| Task details |
Select the lines below containing the word "GVEVQPEMDDDNIALMVTYRVGGEIRYVEASIPKPRSYKDLYNKLMAKVREKVAGAGEEERERIIKEASEKLRKVLEELSQ".

| Task input |
+ + +
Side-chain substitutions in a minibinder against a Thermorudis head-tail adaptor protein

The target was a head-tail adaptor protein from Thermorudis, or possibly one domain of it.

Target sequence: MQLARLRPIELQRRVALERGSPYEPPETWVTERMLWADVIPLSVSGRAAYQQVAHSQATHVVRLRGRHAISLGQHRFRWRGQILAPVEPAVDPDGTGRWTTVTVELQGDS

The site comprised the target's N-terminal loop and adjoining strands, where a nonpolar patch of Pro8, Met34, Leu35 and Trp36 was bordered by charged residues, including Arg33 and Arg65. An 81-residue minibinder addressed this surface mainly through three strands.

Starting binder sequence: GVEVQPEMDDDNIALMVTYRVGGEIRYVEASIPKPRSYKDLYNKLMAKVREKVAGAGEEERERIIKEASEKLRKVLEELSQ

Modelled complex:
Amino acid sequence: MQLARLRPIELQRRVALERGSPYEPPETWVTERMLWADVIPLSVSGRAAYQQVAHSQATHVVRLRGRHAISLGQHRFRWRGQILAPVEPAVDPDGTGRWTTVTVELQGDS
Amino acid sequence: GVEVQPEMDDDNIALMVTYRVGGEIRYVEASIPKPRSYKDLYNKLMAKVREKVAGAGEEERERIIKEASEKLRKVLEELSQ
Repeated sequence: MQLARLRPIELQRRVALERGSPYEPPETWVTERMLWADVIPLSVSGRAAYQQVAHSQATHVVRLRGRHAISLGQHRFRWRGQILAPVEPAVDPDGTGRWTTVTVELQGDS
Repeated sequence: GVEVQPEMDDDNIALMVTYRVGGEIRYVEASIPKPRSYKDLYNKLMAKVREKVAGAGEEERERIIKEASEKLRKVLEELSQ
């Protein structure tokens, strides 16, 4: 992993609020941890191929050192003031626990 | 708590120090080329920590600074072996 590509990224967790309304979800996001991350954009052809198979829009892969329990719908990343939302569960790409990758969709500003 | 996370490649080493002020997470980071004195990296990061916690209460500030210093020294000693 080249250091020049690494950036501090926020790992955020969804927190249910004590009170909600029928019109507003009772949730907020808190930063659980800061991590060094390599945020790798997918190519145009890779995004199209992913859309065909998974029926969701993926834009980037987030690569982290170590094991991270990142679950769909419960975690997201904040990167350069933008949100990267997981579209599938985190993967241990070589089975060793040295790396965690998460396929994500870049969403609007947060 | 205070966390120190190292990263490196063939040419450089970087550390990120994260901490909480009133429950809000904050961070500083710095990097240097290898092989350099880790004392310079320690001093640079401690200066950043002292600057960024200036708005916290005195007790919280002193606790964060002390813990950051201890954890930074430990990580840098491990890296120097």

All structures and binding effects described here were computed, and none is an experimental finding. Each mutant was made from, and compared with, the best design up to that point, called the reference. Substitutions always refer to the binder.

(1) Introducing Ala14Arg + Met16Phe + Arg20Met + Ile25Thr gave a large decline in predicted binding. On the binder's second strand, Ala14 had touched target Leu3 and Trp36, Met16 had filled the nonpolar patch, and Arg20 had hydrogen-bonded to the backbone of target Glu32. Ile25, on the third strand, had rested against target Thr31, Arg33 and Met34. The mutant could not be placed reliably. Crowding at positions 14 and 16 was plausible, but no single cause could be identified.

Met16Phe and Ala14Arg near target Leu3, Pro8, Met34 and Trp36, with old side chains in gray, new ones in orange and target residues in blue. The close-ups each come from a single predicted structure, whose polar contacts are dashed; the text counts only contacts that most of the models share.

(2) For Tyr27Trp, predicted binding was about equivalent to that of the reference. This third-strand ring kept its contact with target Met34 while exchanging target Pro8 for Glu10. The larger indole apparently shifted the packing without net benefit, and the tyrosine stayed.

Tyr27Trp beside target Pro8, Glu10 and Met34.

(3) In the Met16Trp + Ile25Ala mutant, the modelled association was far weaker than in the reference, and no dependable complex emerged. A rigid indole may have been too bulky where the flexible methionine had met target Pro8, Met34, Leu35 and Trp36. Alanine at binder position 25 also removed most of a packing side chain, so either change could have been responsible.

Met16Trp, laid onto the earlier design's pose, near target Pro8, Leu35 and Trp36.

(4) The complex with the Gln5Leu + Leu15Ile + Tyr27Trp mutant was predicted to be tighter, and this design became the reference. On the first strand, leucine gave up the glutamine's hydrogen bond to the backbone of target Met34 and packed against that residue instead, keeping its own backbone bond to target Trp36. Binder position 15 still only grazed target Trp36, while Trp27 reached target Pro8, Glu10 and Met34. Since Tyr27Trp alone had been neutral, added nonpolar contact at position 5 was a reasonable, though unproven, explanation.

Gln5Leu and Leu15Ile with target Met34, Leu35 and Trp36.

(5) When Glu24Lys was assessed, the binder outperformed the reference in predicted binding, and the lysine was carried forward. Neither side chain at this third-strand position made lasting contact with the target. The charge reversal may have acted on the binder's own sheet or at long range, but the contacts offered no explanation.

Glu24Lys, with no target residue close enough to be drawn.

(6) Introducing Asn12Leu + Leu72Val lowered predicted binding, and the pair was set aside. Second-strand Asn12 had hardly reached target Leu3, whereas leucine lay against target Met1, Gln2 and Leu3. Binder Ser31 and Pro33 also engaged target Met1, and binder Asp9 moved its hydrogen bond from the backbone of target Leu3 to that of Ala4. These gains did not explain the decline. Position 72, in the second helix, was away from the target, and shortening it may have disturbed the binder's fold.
+ + +
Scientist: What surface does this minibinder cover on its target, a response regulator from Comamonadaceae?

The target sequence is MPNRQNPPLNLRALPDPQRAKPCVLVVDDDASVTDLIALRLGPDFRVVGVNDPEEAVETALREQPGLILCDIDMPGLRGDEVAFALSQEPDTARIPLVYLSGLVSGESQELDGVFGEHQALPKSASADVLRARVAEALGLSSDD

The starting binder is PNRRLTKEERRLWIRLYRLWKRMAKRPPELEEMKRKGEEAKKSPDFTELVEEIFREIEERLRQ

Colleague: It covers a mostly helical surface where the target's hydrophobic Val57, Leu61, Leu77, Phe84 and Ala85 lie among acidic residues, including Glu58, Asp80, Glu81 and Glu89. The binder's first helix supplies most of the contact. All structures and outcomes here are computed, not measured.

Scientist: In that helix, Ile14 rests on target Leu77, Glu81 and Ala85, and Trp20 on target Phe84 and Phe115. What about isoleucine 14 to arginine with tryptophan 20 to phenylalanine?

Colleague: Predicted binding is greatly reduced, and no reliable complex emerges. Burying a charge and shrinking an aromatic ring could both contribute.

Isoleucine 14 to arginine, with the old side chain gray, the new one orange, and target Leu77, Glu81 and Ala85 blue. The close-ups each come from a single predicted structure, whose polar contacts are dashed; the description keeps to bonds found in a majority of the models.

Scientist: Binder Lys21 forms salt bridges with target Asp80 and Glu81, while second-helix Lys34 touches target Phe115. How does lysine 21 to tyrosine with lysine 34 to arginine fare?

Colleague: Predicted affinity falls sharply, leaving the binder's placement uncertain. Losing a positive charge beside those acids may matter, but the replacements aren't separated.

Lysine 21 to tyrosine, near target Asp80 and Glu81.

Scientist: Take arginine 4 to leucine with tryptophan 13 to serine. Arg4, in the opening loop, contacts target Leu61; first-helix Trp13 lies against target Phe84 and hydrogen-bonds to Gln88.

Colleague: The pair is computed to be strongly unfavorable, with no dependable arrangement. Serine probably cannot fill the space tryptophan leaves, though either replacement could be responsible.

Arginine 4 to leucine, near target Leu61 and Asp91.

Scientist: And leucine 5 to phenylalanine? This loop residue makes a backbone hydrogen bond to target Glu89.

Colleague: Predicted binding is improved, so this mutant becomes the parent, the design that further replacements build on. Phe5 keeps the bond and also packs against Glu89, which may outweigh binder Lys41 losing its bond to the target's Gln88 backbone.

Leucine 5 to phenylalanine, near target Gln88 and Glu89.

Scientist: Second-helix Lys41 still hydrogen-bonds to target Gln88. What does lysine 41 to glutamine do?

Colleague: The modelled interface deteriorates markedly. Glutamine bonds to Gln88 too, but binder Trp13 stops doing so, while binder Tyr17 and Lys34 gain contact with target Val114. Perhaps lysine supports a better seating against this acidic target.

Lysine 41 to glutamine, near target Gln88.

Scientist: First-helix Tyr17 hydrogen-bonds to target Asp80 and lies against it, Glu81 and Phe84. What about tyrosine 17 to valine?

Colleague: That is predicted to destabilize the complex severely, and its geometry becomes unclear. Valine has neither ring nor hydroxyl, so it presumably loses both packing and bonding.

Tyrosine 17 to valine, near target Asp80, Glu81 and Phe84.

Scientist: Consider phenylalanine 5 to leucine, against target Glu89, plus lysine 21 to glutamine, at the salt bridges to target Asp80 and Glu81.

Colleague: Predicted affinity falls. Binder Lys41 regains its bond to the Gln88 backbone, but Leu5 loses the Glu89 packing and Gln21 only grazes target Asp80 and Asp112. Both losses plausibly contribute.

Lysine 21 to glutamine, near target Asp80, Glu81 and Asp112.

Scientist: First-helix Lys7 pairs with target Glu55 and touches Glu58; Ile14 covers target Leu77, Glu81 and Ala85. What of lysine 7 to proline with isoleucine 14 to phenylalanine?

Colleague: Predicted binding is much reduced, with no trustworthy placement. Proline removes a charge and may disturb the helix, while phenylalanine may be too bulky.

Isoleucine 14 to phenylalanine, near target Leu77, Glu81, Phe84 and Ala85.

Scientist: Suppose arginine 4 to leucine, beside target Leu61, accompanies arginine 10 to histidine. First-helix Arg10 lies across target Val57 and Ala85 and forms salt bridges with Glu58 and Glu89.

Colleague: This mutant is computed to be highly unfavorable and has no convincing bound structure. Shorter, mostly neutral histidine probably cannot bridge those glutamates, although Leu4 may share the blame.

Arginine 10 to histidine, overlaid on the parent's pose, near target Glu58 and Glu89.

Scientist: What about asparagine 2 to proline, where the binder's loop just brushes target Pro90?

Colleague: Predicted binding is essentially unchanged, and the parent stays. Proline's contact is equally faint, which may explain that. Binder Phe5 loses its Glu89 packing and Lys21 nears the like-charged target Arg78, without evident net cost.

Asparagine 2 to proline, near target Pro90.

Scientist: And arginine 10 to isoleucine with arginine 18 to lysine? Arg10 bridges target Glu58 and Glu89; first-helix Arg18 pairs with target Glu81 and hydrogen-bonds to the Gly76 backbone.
+ + +
| Output for this exercise |
Starting binder sequence: GVEVQPEMDDDNIALMVTYRVGGEIRYVEASIPKPRSYKDLYNKLMAKVREKVAGAGEEERERIIKEASEKLRKVLEELSQ
Amino acid sequence: GVEVQPEMDDDNIALMVTYRVGGEIRYVEASIPKPRSYKDLYNKLMAKVREKVAGAGEEERERIIKEASEKLRKVLEELSQ
Repeated sequence: GVEVQPEMDDDNIALMVTYRVGGEIRYVEASIPKPRSYKDLYNKLMAKVREKVAGAGEEERERIIKEASEKLRKVLEELSQ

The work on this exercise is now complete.